说罢,沐珩突然不管不顾的撕扯起两人的衣服来,门外的阿为帮忙锁上门之后,将邱叶宁强硬地抓了离开了这里,并且吩咐了几个人守在着附近,不许任何人打扰。
队长,我也只能帮你到这儿了。
陆熙媛的身上还穿了参加葬礼时的衣服,包臀的裙子很快就被扯了下来,保暖用的丝.袜也在沐珩手下变得破破烂烂,身上的衬衫早就崩坏了好几颗纽扣。
她恐惧地看着身上宛如野兽的男人,惊恐地说道:“沐珩你疯了?你想干什么?这里可是医院!”
“干什么?”沐珩顿住片刻,在陆熙媛松了一口气之后立马将她身上最后一块遮羞布也给扯了下来,接着反问道,“你说我想干什么?”
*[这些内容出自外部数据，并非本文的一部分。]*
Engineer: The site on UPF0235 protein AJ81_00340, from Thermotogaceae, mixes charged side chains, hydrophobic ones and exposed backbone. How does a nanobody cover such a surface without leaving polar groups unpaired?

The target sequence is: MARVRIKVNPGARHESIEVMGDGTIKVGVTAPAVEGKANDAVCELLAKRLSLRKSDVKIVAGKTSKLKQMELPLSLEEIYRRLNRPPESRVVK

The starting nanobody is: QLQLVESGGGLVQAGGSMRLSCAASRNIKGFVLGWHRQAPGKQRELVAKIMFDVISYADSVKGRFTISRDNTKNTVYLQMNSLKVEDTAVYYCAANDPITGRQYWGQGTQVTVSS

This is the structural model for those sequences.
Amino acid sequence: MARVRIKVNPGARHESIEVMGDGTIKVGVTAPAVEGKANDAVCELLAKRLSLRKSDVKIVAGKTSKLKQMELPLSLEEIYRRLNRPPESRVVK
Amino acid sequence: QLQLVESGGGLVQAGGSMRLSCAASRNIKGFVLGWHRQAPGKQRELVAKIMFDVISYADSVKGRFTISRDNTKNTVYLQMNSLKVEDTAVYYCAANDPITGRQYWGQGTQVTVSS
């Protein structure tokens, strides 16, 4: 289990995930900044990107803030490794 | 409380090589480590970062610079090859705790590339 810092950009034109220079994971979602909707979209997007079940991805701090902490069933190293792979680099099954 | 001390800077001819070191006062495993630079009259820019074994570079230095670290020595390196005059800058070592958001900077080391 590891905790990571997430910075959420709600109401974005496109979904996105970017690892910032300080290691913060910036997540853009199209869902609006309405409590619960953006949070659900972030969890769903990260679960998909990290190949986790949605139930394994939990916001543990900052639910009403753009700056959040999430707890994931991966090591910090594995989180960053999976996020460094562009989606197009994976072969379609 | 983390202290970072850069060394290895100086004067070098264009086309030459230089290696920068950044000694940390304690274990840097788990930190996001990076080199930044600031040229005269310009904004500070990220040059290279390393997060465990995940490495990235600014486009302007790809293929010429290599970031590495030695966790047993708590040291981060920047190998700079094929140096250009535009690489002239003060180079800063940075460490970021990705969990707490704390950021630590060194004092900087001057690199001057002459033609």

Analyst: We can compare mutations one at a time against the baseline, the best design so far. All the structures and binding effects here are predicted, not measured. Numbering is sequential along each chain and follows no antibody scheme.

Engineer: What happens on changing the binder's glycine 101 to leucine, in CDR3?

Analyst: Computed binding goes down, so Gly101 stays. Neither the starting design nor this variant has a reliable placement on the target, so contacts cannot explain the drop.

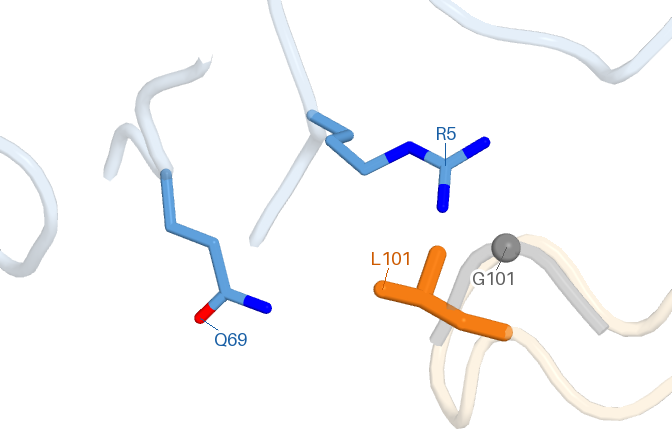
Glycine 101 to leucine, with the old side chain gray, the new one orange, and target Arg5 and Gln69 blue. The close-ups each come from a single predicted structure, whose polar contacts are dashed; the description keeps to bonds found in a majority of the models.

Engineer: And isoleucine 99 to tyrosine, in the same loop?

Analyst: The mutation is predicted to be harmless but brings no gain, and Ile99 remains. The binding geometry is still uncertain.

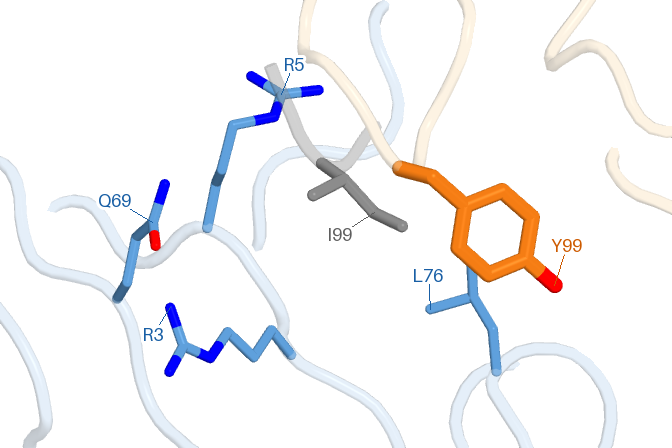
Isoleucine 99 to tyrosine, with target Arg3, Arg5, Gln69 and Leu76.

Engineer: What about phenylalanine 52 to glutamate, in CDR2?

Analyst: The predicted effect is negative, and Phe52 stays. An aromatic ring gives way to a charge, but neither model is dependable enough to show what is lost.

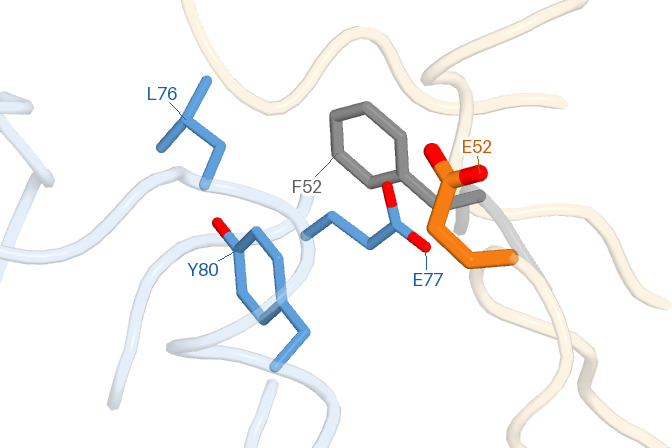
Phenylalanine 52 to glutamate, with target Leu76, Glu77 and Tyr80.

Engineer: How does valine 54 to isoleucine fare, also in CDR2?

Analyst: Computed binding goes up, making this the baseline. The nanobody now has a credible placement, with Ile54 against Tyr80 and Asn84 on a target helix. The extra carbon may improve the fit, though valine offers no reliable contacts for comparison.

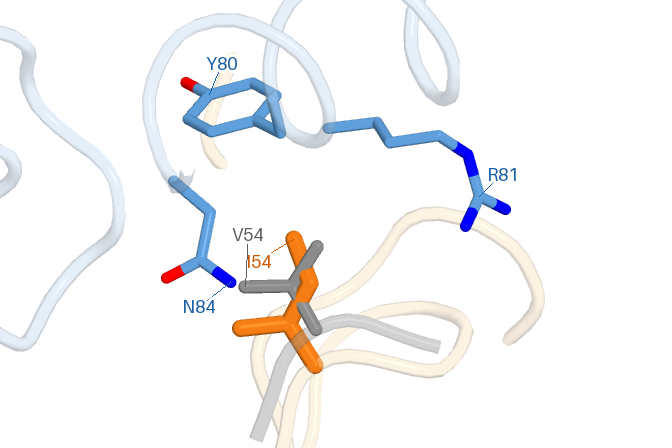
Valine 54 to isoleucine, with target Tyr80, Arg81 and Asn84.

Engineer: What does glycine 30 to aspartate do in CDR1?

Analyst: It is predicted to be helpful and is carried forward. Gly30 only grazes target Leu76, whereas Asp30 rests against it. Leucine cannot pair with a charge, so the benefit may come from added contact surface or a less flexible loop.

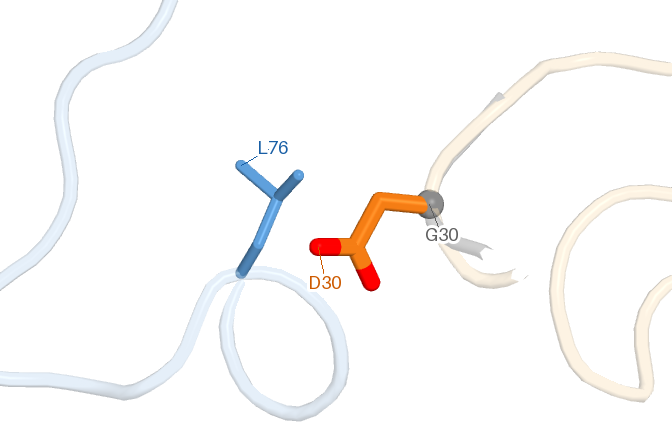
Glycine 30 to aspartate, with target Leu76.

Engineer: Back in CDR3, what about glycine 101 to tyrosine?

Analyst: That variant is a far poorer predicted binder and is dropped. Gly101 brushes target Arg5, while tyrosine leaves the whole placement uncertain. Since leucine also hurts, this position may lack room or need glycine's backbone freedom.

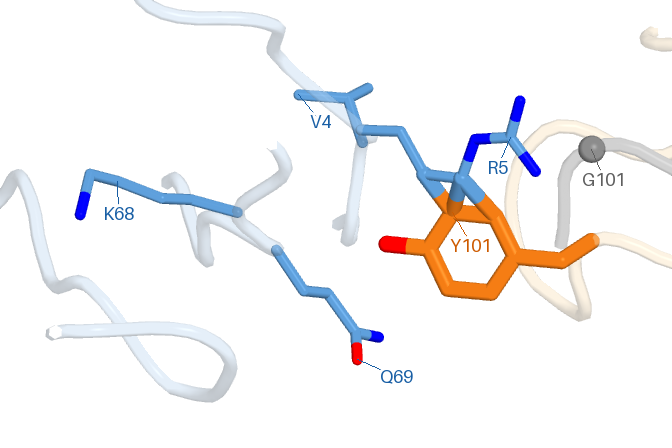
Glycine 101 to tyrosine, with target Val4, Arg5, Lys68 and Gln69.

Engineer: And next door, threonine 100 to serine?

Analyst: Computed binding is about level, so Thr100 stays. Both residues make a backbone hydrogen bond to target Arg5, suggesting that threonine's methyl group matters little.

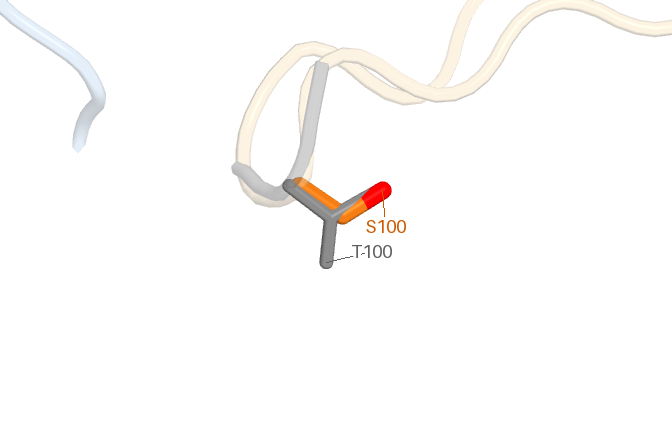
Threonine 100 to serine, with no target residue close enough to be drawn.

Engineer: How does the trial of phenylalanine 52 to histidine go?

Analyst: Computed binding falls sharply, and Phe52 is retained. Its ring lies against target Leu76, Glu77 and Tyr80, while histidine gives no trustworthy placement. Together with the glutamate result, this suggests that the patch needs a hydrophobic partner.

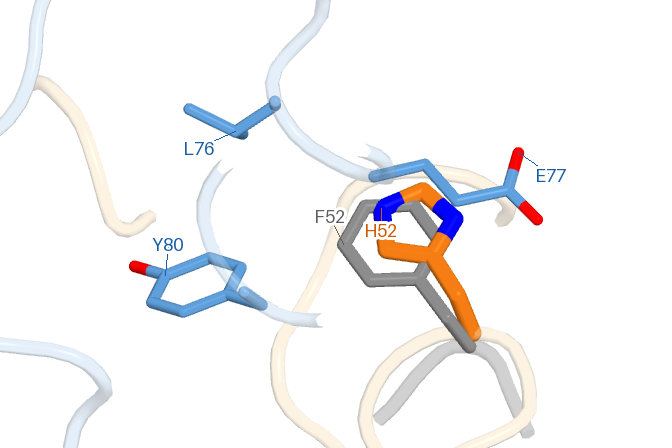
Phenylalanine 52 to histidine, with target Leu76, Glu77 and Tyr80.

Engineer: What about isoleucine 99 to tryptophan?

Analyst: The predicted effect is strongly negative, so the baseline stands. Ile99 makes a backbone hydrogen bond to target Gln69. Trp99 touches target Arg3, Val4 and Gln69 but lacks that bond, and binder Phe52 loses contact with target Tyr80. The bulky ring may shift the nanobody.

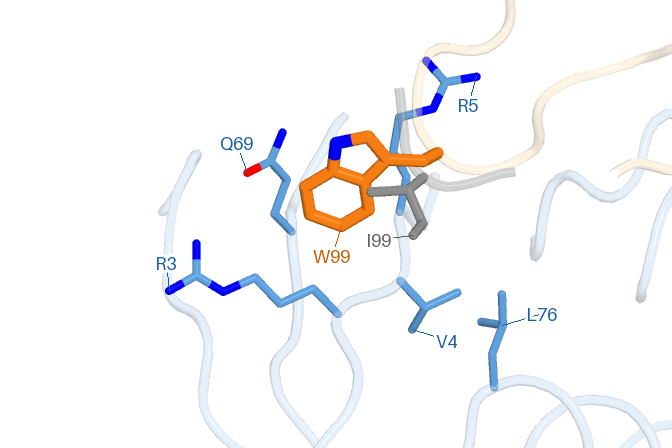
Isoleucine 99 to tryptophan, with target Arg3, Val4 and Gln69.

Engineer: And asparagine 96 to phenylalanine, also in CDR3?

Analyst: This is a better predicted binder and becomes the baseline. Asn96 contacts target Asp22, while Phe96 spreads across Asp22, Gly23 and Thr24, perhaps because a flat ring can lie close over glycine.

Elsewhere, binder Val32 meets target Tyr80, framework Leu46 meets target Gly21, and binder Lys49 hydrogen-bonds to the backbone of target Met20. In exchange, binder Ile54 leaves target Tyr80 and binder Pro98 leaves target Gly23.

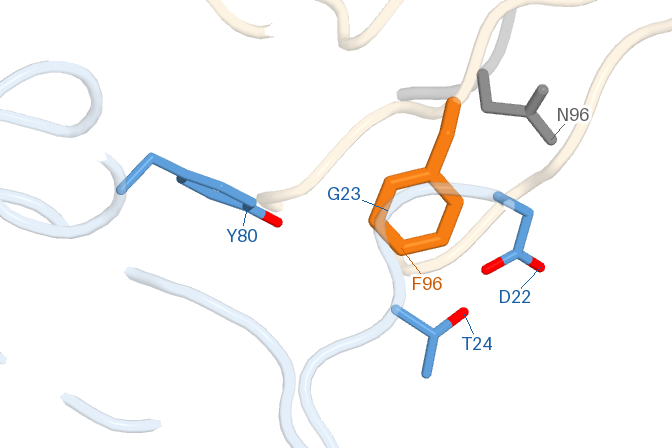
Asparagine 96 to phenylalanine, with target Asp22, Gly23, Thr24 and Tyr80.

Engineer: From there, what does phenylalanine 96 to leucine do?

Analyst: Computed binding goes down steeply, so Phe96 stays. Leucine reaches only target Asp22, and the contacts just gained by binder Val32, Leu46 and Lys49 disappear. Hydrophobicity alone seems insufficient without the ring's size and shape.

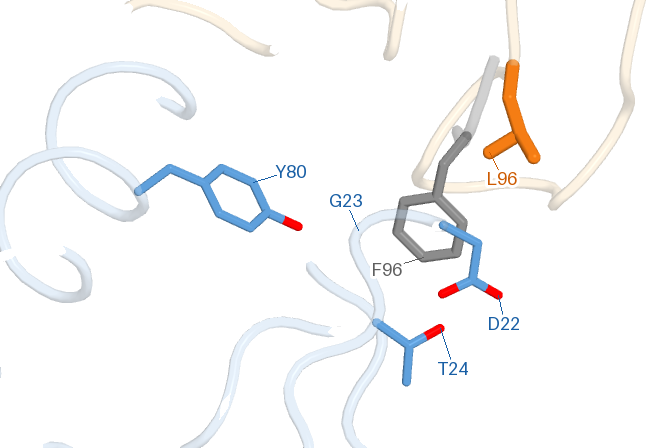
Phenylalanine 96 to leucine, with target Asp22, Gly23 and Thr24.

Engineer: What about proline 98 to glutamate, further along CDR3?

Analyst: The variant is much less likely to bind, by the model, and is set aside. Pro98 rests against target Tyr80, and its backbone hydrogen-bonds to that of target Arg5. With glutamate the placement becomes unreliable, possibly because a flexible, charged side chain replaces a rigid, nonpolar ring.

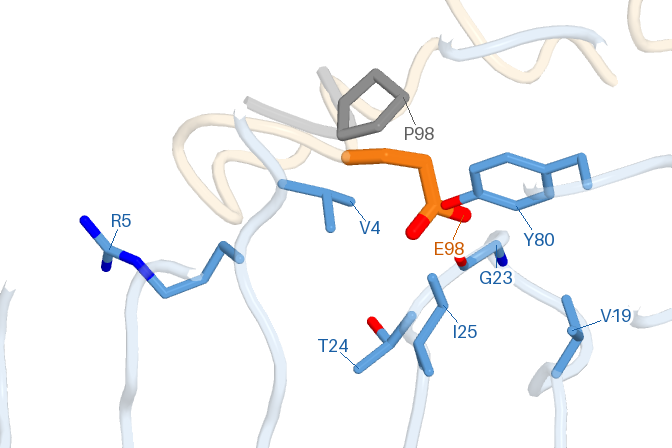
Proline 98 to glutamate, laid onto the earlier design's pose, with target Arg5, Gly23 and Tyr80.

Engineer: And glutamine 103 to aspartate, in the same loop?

到底是顾忌着陆熙媛的伤口,尽管他整个过程都很粗暴,但沐珩始终好好地护着她的脑袋。
在他一轮又一轮的攻陷下,陆熙媛溃不成军。
她本应该排斥这个男人的碰触的,但她却可耻地沉沦进了他粗糙编制的陷阱当中。
天光乍破,陆熙媛率先醒了过来,她将还压在她身上的男人推到一边,悄悄地捡起地上的衣服,躲过人群,上了一辆计程车。
“师傅,去珑湾花园。”说罢,她便开始闭目养神。
沐珩实在是太莽撞了,像个初出茅庐的小伙子一样,横冲直撞,让她事后很不舒服。
她估算着时间醒过来,却发现车还在前行着,而且周围,是一片不认识荒凉之地,
陆熙媛心中一惊,强装镇定:“师傅,你走错路了。”
“没错,就是这条路。”
“师傅,真的开错了。”
陆熙媛紧张地握着门把手,忌惮地看着计程车司机。
是她大意了,天才刚刚破晓的时候,大街上连上街买菜的老奶奶都没有一个,更别说是计程车,而她刚刚出门就正好遇见了这么一辆“勤劳”的计程车,肯定有问题。
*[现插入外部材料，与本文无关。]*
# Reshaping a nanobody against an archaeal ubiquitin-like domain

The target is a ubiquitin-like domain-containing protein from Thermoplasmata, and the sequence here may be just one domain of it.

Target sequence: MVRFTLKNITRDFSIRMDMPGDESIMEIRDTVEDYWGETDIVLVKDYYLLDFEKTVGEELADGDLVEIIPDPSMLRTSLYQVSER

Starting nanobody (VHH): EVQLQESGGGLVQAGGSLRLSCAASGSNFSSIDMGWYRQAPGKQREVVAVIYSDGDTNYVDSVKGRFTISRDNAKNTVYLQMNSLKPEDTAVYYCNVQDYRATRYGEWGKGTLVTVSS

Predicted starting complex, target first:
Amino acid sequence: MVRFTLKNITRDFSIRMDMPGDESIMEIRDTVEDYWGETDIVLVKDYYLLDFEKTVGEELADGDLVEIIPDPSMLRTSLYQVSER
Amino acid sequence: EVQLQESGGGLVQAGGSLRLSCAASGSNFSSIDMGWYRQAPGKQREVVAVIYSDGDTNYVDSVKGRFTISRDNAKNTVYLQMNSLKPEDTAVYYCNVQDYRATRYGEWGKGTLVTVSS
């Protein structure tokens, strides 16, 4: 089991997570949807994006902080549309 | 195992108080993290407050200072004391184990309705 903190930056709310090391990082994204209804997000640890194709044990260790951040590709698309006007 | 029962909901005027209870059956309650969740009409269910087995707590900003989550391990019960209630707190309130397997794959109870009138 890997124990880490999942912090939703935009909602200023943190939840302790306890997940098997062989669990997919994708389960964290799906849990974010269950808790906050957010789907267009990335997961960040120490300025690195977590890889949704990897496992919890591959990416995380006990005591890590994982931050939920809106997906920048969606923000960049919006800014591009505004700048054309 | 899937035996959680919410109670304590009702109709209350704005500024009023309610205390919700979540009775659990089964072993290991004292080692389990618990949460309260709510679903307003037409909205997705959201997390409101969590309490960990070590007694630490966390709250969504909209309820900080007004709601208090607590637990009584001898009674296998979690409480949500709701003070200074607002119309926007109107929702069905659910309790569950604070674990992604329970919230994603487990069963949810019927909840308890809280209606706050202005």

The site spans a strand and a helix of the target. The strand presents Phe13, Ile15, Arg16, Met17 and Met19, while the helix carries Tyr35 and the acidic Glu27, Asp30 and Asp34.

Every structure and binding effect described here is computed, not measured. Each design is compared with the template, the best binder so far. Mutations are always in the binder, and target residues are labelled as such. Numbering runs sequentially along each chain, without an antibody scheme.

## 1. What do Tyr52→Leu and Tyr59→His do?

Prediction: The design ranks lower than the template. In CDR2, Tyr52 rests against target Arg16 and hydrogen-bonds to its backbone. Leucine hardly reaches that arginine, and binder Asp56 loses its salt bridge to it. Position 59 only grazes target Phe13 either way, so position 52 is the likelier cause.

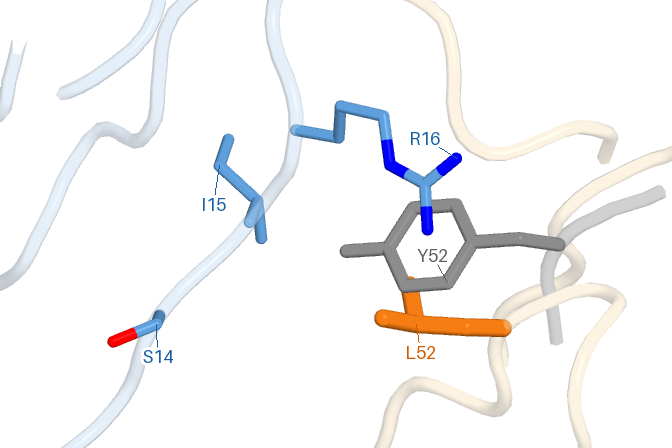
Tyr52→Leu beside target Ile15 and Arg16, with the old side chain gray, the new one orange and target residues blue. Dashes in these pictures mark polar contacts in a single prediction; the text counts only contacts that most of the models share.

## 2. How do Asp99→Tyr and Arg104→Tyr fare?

司机痴痴地笑了两声,凉凉地说道:“我干这行这么多年了,从来没有走错过路,您再仔细看看,这不就是送你上路的方向吗?”
闻言,陆熙媛心中大骇,这个人,想让她死!
93.
陆熙媛疯狂地摇着车把,但车门已经被锁死了,她出来的时候,身上什么东西都没有带,而且听这个歹徒的口吻,干这种事情怕不是第一起了,想要从他手中逃脱,根本不可能!
察觉到身后人的紧张,司机又痴痴地笑了两声,安慰道:“您别紧张,目的地马上就到了。”
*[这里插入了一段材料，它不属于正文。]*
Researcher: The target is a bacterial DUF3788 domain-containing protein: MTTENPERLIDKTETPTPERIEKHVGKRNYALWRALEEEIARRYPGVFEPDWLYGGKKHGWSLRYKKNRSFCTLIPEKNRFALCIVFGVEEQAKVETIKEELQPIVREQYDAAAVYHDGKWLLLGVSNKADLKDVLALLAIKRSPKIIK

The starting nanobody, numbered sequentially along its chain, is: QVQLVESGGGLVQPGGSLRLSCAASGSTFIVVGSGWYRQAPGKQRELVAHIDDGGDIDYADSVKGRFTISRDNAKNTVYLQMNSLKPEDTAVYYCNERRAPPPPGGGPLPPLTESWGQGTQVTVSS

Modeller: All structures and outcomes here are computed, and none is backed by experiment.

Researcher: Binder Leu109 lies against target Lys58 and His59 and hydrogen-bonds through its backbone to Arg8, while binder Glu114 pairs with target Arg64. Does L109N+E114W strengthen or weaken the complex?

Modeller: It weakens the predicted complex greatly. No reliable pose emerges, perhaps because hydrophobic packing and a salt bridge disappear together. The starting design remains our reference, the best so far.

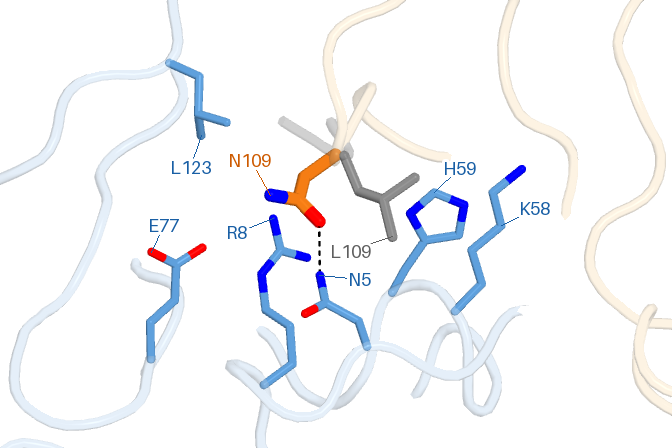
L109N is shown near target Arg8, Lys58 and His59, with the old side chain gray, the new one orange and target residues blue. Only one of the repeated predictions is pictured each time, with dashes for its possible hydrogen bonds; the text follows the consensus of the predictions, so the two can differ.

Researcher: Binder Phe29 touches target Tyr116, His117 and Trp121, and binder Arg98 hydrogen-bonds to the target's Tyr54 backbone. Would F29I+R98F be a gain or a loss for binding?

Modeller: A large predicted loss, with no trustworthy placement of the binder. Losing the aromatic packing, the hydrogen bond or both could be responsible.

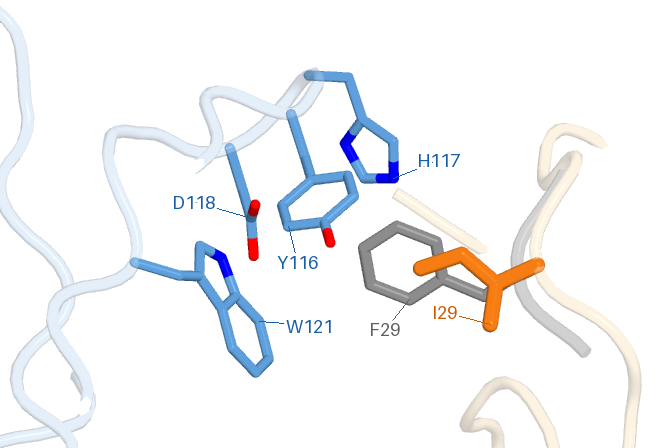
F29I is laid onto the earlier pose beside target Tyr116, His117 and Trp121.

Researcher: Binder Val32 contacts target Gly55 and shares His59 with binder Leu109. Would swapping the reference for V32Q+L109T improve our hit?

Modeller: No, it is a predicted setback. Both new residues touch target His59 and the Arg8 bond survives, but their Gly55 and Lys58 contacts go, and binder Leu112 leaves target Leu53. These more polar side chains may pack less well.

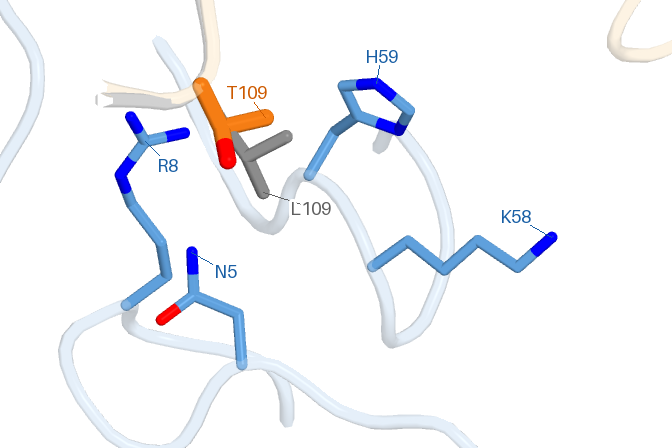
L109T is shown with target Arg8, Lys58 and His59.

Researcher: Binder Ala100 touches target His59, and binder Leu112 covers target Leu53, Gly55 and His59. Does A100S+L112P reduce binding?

等真的到了目的地之后,陆熙媛反而诧异了,看着眼前立在海边的废旧铁皮房屋,和看着她下车之后并没有跟着一块儿下来的司机有些疑惑。
只见他朝着那铁皮屋子指了指,示意她过去,而他自己,则是将车横在唯一的路上,堵着她的退路,手中,还拿着不知道从什么地方掏出来的手枪。
无法,陆熙媛只好朝着铁皮屋子走去。
屋子很破,上面锈迹斑斑,早已看不出原来的颜色,一些破损的部件看起来摇摇欲坠,她推开门的时候,发出了极其刺耳的吱嘎声,潮湿的腐霉味扑面而来,地上散落的垃圾将她绊了一跤。
“兰欣儿?”
看到坐在唯一的窗户边上的人,陆熙媛心里生出了无限的酸楚。
果然,沐家还是保住了兰欣儿,而她的努力,她和她母亲的性命,在现在看来,活像是个笑话。
不等她伤春悲秋,兰欣儿抬手一挥,站在她左右两边的两个黑衣大汉就上前制住了陆熙媛,将她押到兰欣儿跟前。
兰欣儿伸出一只手,用她的指甲在她划来划去,眼神中是兜不住的得意。